─── SUPPLIED RECORDS
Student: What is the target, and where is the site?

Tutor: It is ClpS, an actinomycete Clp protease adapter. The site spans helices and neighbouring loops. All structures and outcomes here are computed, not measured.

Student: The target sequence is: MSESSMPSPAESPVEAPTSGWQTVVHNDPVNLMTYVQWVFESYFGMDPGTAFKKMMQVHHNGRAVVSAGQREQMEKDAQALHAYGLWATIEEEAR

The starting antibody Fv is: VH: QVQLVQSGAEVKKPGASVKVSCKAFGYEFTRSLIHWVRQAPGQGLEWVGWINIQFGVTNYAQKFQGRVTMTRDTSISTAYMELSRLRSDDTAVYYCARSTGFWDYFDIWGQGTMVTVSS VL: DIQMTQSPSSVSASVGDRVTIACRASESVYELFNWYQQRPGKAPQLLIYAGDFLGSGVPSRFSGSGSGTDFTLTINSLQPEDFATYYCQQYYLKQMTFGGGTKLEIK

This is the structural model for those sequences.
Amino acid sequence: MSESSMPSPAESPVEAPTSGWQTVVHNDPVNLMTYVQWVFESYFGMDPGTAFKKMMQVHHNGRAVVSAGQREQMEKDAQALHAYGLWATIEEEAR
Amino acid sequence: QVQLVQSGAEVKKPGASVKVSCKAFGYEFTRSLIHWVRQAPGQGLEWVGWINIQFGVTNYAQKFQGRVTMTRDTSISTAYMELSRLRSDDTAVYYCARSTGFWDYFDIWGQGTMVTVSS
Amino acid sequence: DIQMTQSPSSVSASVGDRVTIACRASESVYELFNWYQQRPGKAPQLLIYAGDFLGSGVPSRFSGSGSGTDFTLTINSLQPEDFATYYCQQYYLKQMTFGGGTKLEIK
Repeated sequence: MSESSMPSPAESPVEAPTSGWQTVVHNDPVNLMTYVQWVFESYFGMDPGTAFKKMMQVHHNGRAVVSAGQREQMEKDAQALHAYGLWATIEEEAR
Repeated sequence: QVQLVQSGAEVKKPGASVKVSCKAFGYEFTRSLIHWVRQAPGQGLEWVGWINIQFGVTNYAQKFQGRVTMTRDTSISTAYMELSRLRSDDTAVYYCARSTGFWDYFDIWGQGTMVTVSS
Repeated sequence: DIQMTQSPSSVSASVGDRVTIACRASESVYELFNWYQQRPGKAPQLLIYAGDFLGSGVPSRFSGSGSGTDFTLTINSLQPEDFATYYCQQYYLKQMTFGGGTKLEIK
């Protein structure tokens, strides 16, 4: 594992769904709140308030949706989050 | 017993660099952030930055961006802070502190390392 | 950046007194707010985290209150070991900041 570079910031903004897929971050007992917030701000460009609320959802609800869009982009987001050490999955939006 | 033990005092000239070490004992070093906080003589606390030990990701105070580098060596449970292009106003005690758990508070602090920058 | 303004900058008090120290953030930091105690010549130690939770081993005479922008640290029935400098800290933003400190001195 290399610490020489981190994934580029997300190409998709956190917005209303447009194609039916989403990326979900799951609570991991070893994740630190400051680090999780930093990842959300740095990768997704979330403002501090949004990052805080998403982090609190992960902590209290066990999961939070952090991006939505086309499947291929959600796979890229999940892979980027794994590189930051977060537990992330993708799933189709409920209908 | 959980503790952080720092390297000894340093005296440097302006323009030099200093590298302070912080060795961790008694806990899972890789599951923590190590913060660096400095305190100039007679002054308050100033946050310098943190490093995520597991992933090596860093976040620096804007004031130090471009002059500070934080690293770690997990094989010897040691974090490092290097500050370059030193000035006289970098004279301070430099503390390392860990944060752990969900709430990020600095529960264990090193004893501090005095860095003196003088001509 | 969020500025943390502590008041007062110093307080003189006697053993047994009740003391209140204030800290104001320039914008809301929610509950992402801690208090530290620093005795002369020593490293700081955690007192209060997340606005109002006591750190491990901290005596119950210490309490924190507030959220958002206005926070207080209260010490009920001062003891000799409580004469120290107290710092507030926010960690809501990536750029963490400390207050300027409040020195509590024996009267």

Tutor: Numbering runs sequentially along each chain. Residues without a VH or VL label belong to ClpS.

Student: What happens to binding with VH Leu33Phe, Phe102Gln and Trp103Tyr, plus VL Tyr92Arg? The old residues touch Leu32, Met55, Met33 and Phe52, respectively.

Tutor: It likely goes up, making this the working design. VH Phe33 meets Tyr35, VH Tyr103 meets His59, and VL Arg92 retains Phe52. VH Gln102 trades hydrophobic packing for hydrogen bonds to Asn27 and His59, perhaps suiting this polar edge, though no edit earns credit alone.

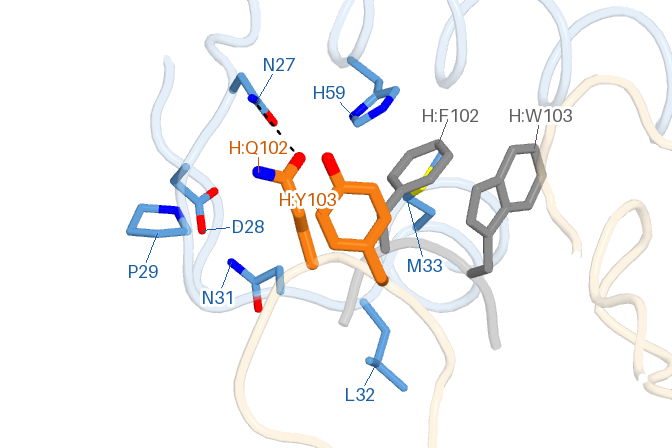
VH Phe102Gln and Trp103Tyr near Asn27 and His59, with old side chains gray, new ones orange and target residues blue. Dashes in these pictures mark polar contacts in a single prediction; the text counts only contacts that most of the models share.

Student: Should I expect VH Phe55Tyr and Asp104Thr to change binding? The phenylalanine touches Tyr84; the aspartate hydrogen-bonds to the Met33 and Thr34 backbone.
──────
**PROBLEM**
Locate the word "DIQMTQSPSSVSASVGDRVTIACRASESVYELFNWYQQRPGKAPQLLIYAGDFLGSGVPSRFSGSGSGTDFTLTINSLQPEDFATYYCQQYYLKQMTFGGGTKLEIK" in the records and collect each line it appears in.

**OUTPUT**
The starting antibody Fv is: VH: QVQLVQSGAEVKKPGASVKVSCKAFGYEFTRSLIHWVRQAPGQGLEWVGWINIQFGVTNYAQKFQGRVTMTRDTSISTAYMELSRLRSDDTAVYYCARSTGFWDYFDIWGQGTMVTVSS VL: DIQMTQSPSSVSASVGDRVTIACRASESVYELFNWYQQRPGKAPQLLIYAGDFLGSGVPSRFSGSGSGTDFTLTINSLQPEDFATYYCQQYYLKQMTFGGGTKLEIK
Amino acid sequence: DIQMTQSPSSVSASVGDRVTIACRASESVYELFNWYQQRPGKAPQLLIYAGDFLGSGVPSRFSGSGSGTDFTLTINSLQPEDFATYYCQQYYLKQMTFGGGTKLEIK
Repeated sequence: DIQMTQSPSSVSASVGDRVTIACRASESVYELFNWYQQRPGKAPQLLIYAGDFLGSGVPSRFSGSGSGTDFTLTINSLQPEDFATYYCQQYYLKQMTFGGGTKLEIK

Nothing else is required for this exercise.